TASK TO COMPLETE: Every line below that contains the word "charge" must be copied.

[Dataset entries]
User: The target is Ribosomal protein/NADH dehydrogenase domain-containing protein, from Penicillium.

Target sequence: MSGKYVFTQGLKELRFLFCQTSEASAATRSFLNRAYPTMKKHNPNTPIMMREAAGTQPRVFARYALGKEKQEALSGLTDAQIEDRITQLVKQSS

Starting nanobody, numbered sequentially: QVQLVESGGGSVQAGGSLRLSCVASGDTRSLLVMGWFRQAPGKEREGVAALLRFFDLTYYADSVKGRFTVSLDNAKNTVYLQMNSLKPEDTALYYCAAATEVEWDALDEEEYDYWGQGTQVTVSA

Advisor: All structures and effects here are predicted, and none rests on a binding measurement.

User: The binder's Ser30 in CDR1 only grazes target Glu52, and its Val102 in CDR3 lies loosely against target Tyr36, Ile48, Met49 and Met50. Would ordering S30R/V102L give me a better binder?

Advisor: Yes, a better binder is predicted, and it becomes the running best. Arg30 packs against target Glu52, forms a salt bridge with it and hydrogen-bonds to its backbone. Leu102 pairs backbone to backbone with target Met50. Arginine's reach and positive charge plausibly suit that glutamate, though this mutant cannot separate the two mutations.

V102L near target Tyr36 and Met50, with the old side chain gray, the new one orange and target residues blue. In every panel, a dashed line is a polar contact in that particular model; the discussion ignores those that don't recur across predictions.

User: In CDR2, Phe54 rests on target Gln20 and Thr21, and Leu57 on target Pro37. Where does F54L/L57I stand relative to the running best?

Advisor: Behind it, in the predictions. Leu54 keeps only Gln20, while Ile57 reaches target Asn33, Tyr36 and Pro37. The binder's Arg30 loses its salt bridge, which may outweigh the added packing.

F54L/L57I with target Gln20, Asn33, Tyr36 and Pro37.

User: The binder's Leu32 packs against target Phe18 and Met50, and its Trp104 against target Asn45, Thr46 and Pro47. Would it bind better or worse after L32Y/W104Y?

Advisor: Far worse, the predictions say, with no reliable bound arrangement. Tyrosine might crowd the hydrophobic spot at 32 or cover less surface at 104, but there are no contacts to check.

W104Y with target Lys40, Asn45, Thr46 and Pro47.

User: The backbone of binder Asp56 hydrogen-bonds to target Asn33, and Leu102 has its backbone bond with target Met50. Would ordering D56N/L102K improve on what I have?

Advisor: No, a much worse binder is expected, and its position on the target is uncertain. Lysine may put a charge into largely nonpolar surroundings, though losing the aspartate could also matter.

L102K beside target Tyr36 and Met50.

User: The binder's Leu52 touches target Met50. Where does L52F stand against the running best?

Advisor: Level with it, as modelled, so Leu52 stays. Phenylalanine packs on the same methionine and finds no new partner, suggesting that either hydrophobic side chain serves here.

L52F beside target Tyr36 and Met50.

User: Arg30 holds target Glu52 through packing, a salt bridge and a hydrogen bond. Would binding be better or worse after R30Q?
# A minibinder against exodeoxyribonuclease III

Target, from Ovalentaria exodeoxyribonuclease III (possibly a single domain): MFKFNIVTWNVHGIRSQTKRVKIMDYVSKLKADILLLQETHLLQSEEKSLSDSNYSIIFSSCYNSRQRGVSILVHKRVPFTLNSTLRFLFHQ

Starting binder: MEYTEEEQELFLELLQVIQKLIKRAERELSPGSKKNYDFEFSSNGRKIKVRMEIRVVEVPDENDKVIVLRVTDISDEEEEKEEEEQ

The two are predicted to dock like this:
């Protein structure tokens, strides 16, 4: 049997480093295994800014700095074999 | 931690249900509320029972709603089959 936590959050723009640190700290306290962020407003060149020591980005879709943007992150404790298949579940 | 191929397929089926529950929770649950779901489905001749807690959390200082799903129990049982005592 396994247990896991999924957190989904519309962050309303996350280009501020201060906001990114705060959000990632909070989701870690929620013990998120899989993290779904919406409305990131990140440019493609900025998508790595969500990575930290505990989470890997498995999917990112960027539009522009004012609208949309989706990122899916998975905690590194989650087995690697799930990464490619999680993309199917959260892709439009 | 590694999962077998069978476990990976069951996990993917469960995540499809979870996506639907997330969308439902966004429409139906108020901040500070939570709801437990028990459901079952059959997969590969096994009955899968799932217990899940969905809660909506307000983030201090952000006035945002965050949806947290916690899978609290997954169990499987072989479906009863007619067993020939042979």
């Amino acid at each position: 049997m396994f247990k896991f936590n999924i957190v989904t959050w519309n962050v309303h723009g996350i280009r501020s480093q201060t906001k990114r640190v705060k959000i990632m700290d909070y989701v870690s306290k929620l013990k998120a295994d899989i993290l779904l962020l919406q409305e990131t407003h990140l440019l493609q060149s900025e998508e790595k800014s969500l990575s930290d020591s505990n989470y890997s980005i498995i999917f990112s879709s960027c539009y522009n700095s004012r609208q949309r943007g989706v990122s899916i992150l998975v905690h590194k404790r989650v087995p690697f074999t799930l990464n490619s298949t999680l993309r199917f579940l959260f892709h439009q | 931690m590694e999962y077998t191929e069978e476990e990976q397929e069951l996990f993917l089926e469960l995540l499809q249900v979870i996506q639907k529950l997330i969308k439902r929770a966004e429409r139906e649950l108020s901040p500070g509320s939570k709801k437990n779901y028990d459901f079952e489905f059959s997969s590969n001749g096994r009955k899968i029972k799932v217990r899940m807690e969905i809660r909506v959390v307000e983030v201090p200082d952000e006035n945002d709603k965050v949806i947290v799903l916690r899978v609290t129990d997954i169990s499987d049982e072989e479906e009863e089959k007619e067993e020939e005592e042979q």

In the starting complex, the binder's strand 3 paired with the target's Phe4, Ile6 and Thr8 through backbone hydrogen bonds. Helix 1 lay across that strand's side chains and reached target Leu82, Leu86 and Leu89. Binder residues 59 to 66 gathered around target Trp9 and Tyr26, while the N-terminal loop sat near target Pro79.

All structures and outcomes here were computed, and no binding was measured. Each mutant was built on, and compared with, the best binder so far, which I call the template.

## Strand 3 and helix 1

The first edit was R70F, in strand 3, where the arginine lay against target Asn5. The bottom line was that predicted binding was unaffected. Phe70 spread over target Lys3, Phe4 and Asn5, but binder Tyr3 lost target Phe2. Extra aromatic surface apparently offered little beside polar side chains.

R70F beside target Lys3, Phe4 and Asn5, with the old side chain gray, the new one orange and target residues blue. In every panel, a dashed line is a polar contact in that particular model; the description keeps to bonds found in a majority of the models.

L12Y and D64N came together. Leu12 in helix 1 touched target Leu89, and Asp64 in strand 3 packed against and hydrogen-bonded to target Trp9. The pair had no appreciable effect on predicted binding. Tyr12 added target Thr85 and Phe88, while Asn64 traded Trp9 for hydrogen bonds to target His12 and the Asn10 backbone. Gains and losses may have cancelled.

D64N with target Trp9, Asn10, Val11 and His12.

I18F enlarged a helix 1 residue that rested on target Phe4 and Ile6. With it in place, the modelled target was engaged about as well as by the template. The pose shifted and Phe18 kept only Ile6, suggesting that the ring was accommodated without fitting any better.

TASK RESULT:
Advisor: Yes, a better binder is predicted, and it becomes the running best. Arg30 packs against target Glu52, forms a salt bridge with it and hydrogen-bonds to its backbone. Leu102 pairs backbone to backbone with target Met50. Arginine's reach and positive charge plausibly suit that glutamate, though this mutant cannot separate the two mutations.
Advisor: No, a much worse binder is expected, and its position on the target is uncertain. Lysine may put a charge into largely nonpolar surroundings, though losing the aspartate could also matter.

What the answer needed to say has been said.